The test has the potential to instil even greater confidence in on and off-Island consumers, said Richard Ronan MHK, Minister for Environment, Food and Agriculture. 

‘Local consumers are loyal to Manx beef and actively seek it out for its taste. Equally, exported beef with an Isle of Man origin is widely recognised for its quality,’ the Minister said. 

‘Europe-wide standards over food labelling, which include a requirement to state origin, have now been extended to the Isle of Man. 

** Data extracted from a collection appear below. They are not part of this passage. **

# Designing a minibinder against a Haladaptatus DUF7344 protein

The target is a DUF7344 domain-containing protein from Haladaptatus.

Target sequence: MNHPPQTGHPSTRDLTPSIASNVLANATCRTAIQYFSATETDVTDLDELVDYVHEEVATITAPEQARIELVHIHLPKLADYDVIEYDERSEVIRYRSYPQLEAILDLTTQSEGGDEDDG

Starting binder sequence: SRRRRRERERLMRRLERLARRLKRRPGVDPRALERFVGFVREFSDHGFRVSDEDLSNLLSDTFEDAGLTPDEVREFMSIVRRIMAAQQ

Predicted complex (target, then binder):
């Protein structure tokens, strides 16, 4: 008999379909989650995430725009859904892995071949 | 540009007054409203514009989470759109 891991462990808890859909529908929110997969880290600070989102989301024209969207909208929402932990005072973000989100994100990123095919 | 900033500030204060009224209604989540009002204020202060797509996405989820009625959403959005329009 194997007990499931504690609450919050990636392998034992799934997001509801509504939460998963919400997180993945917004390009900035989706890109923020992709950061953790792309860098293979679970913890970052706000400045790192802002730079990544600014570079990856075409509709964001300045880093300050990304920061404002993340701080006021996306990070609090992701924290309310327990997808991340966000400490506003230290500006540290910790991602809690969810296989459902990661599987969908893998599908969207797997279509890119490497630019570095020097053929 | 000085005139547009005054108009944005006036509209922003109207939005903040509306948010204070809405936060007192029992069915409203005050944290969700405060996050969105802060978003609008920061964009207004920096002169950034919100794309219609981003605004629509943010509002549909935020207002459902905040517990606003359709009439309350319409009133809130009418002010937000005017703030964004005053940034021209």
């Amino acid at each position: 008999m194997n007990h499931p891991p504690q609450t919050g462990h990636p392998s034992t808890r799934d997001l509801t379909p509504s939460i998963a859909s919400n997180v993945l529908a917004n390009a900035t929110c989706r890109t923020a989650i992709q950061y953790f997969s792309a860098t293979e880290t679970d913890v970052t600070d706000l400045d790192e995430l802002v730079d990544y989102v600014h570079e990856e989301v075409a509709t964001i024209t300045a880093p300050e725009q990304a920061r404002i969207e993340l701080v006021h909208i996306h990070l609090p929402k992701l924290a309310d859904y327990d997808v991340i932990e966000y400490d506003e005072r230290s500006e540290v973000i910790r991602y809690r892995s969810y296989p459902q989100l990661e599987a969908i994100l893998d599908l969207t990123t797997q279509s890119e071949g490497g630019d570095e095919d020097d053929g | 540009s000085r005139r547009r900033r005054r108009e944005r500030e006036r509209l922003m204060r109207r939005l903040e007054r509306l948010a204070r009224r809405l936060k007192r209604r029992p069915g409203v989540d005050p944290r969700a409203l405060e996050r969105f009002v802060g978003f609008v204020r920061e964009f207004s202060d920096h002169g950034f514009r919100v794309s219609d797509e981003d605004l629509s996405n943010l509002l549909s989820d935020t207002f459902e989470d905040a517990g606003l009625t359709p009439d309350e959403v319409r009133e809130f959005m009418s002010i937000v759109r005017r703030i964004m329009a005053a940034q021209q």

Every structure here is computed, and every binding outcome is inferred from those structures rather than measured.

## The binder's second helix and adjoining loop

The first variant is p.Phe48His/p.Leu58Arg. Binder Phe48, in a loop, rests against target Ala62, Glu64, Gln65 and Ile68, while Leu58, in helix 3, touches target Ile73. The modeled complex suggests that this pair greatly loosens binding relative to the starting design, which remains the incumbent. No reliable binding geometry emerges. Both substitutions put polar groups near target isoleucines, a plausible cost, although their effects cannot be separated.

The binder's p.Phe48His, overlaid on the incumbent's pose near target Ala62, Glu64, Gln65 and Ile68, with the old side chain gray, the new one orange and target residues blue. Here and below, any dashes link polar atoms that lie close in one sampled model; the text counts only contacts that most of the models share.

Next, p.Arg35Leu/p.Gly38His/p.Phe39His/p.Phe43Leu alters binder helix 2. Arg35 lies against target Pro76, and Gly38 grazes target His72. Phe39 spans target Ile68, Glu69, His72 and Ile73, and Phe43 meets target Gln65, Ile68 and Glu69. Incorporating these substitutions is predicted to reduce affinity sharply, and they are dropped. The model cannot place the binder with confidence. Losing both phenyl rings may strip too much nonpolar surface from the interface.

‘However, 70% of meat sold in the Island is imported. Previously if a consumer expressed a concern that beef had been labelled incorrectly or that a country of origin was missing, there were no 100% accurate checks that could be made. The availability of this test rectifies that.’ 

The test will also boost Manx food and drink exports. 

Italy is among countries that use the ability to scientifically prove the origin of its food in its marketing – for example in ensuring that nobody else can produce and label product such as parmesan that, under European law, can only be produced in a region of Italy 

The Minister described the development of the traceability tool as ‘exciting’ and said:

‘It will mean consumers can be more confident than ever that the beef and – in future – other products they buy are guaranteed to be Manx and therefore of the highest standard. 

‘Consumers are becoming increasingly concerned about food provenance and are choosing to trust Manx for its provenance and traceability and to support our burgeoning food and drink industry,’ he said. 

DEFA recently gained Tynwald’s approval for ‘Food Matters’ – a blueprint to grow the value of the Isle of Man food and drink industry by £50 million over the next decade.

The development of a distinctive local food and drink sector is a key aim of Vision 2020, the Government’s strategy for economic success. 

More than 400 farmers produce red meat for the local and off-Island market. Minister Ronan said:

‘The strategy recognises the importance of the meat industry in meeting our growth targets. The meat sector is worth more than £30 million in the retail market, not to mention millions more in restaurants and catering and we want to capture as much of this as possible using quality local produce.’ 

Organising the testing is a joint initiative with Isle of Man Meats, which runs the Meat Plant. 

Mike Owen, Chief Executive Officer of Isle of Man Meats, said:

‘The quality of Isle of Man meat is second to none and is a credit to farmers. Nowhere else can you so easily get the traceability from farm to fork and the guarantee that what you are getting is quality and locally produced as it all comes through our processing facility and meets Farm Assurance standards. 

‘Currently, though, only 30% of the meat sold locally is supplied by us; a figure we are striving to increase. In the meantime, I am keen that our products are clearly differentiated from imports, which may not have full traceability or any guarantee of quality assurance.’